**About this task**
Among the records below, which lines contain the string "that"? Report them.

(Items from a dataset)
# # #

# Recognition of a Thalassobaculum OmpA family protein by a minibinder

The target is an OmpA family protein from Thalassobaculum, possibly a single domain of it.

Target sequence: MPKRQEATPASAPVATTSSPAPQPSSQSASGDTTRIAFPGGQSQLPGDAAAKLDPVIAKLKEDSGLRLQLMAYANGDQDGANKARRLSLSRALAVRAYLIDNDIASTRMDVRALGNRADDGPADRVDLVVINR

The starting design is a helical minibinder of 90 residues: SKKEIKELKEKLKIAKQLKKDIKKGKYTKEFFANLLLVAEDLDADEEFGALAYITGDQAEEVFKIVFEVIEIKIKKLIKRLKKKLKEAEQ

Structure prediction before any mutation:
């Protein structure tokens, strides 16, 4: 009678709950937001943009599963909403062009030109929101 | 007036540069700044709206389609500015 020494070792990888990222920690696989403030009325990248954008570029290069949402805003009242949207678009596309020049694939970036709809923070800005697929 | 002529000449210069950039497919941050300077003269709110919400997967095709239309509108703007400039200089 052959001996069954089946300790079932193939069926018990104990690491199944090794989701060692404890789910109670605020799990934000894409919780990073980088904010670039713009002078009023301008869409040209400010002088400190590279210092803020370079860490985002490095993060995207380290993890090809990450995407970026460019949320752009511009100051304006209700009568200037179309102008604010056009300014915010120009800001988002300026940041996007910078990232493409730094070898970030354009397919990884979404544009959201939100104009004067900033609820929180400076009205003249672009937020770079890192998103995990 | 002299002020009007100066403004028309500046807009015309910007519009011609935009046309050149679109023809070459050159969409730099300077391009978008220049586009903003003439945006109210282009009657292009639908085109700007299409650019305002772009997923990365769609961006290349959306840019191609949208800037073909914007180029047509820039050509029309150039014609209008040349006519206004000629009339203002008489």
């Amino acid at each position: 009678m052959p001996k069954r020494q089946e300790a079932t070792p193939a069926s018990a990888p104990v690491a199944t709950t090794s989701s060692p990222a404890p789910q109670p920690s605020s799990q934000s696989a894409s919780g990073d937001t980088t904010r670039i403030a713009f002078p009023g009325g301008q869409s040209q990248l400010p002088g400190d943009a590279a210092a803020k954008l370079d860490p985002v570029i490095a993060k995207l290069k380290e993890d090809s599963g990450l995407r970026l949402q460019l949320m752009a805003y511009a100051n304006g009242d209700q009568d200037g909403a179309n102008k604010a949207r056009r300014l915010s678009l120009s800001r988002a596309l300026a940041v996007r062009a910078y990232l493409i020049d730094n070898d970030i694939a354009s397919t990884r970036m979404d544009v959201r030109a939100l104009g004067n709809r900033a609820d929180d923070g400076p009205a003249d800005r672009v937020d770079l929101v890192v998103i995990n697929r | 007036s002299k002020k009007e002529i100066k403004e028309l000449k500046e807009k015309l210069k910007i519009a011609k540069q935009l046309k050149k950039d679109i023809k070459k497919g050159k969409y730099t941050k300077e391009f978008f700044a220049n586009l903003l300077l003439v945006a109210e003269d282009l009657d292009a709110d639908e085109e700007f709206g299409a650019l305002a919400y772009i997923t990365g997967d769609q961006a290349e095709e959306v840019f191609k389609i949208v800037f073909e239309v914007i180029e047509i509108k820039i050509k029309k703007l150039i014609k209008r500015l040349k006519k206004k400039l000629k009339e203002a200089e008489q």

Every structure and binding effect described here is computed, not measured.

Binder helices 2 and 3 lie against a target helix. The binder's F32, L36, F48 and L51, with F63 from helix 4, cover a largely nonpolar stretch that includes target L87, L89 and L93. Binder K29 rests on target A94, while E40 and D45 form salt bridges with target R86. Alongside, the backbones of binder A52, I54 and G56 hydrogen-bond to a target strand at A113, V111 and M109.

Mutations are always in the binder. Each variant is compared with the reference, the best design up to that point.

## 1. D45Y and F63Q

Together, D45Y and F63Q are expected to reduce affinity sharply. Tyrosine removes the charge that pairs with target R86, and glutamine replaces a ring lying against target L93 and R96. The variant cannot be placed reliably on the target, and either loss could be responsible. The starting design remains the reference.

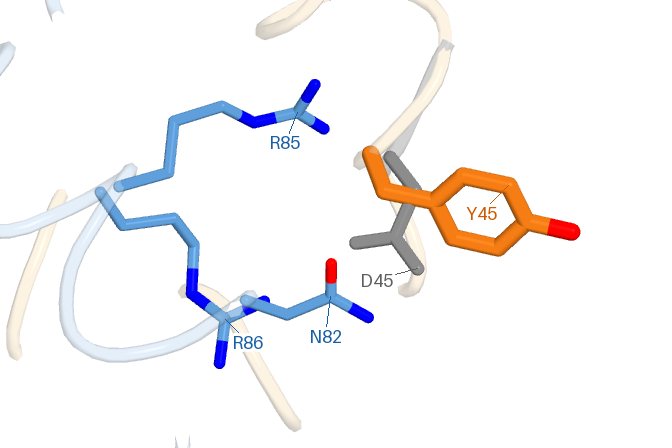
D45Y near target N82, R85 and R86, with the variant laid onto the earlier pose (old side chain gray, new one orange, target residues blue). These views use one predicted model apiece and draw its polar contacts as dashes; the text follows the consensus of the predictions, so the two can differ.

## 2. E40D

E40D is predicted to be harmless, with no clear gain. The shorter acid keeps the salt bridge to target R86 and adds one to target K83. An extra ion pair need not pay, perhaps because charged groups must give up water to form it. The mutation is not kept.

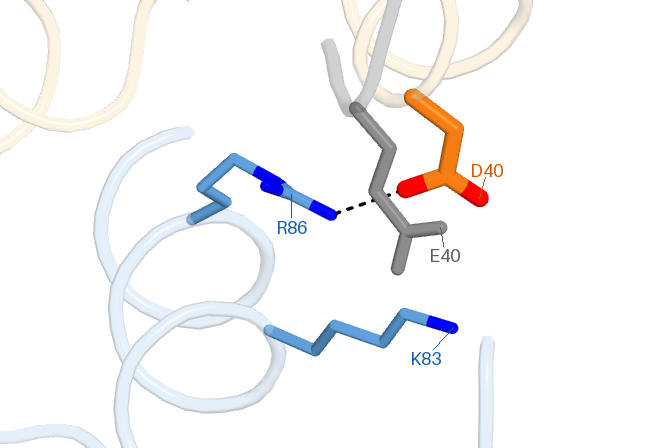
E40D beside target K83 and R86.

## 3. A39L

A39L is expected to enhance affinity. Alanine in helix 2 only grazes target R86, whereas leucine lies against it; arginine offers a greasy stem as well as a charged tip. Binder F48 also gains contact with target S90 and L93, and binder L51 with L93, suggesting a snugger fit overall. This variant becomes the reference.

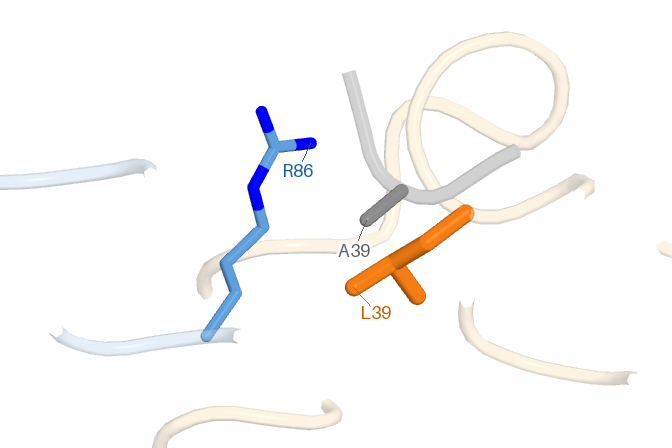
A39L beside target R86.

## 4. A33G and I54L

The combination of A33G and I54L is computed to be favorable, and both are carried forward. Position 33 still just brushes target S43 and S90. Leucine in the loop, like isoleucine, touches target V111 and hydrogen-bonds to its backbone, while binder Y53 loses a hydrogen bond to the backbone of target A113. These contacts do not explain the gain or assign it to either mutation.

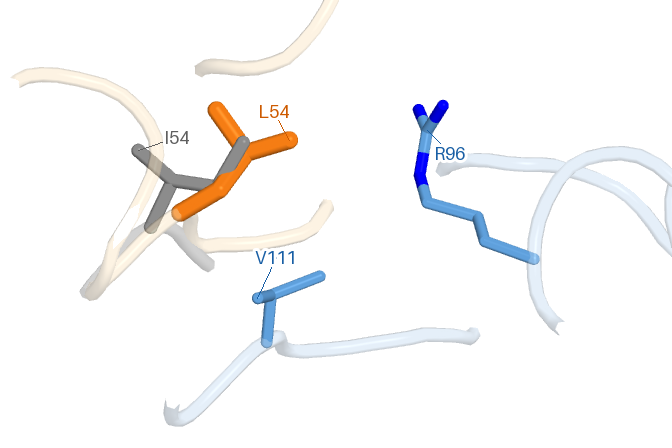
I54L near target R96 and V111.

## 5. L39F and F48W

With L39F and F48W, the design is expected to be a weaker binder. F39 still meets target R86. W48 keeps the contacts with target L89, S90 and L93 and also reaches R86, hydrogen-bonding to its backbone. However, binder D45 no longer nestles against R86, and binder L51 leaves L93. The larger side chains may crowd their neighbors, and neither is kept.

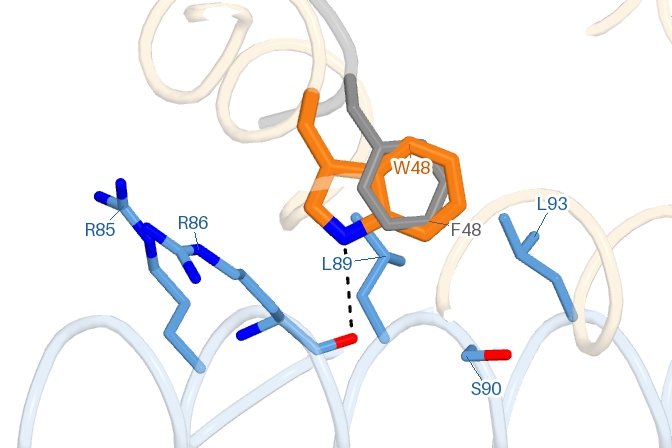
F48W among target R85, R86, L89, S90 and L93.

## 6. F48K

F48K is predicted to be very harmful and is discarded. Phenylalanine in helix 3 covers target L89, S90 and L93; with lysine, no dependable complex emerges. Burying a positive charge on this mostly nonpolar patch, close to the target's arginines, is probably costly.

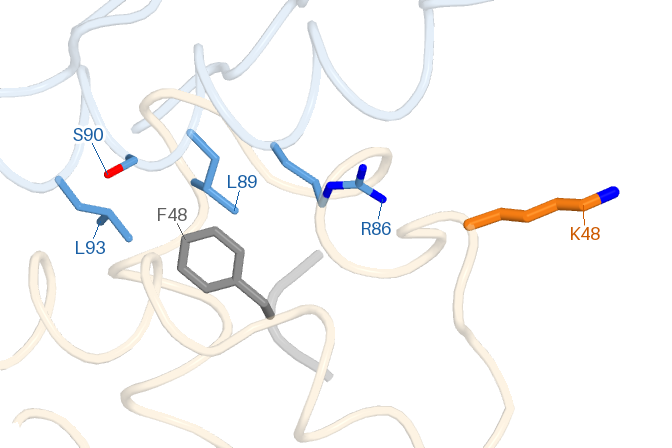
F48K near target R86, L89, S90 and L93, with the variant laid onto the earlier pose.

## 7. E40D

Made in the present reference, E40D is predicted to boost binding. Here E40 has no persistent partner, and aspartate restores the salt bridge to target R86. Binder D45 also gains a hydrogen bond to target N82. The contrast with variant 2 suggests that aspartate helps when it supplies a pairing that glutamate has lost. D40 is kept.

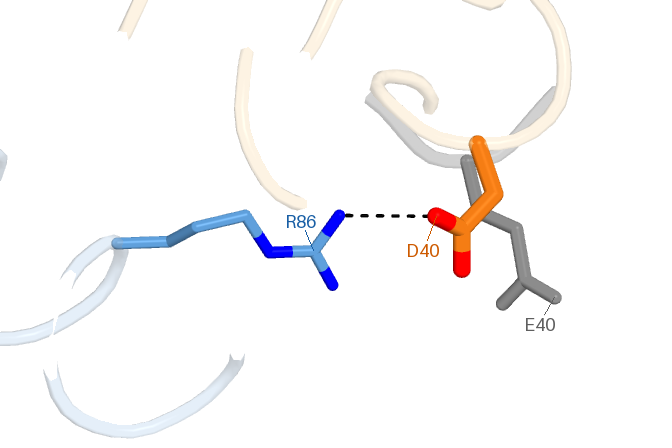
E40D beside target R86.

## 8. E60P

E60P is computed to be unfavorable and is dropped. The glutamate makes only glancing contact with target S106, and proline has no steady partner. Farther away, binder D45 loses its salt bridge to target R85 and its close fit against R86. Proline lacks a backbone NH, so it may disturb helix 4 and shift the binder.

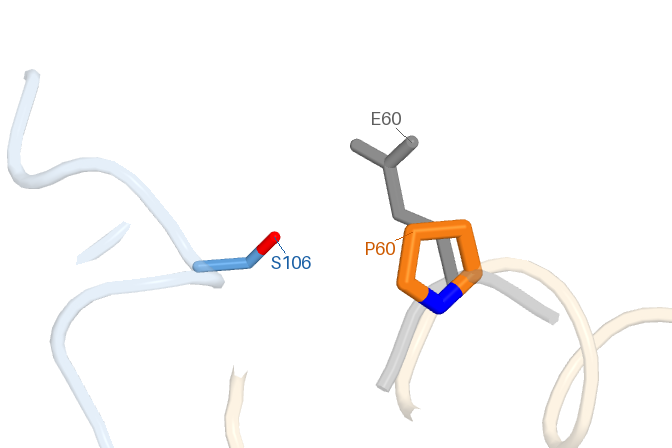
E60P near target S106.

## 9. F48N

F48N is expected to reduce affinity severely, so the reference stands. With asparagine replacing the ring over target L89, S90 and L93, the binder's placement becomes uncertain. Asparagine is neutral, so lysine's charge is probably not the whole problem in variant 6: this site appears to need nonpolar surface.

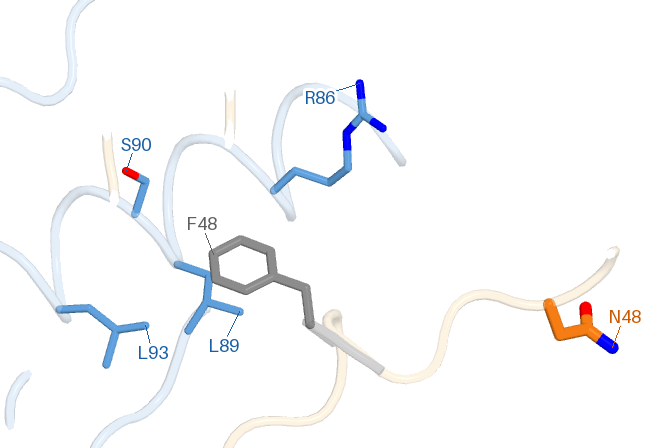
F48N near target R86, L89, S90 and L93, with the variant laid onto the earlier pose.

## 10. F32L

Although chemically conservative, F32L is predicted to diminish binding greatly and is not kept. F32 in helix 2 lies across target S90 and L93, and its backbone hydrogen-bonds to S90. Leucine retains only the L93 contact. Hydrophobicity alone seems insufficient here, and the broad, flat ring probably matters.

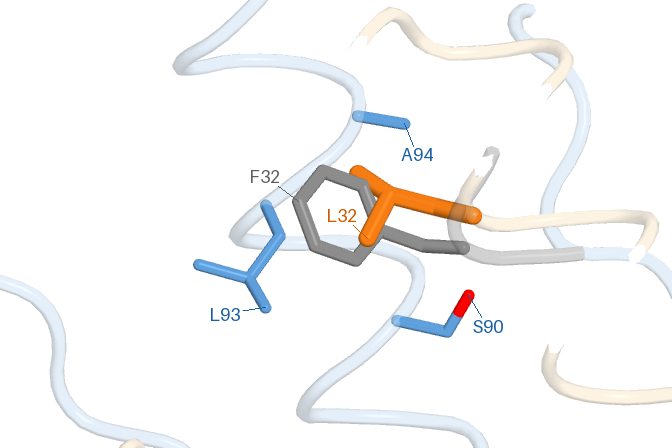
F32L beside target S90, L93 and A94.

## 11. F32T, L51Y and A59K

# # #

**Completed task**
Binder helices 2 and 3 lie against a target helix. The binder's F32, L36, F48 and L51, with F63 from helix 4, cover a largely nonpolar stretch that includes target L87, L89 and L93. Binder K29 rests on target A94, while E40 and D45 form salt bridges with target R86. Alongside, the backbones of binder A52, I54 and G56 hydrogen-bond to a target strand at A113, V111 and M109.
Mutations are always in the binder. Each variant is compared with the reference, the best design up to that point.
Together, D45Y and F63Q are expected to reduce affinity sharply. Tyrosine removes the charge that pairs with target R86, and glutamine replaces a ring lying against target L93 and R96. The variant cannot be placed reliably on the target, and either loss could be responsible. The starting design remains the reference.
Made in the present reference, E40D is predicted to boost binding. Here E40 has no persistent partner, and aspartate restores the salt bridge to target R86. Binder D45 also gains a hydrogen bond to target N82. The contrast with variant 2 suggests that aspartate helps when it supplies a pairing that glutamate has lost. D40 is kept.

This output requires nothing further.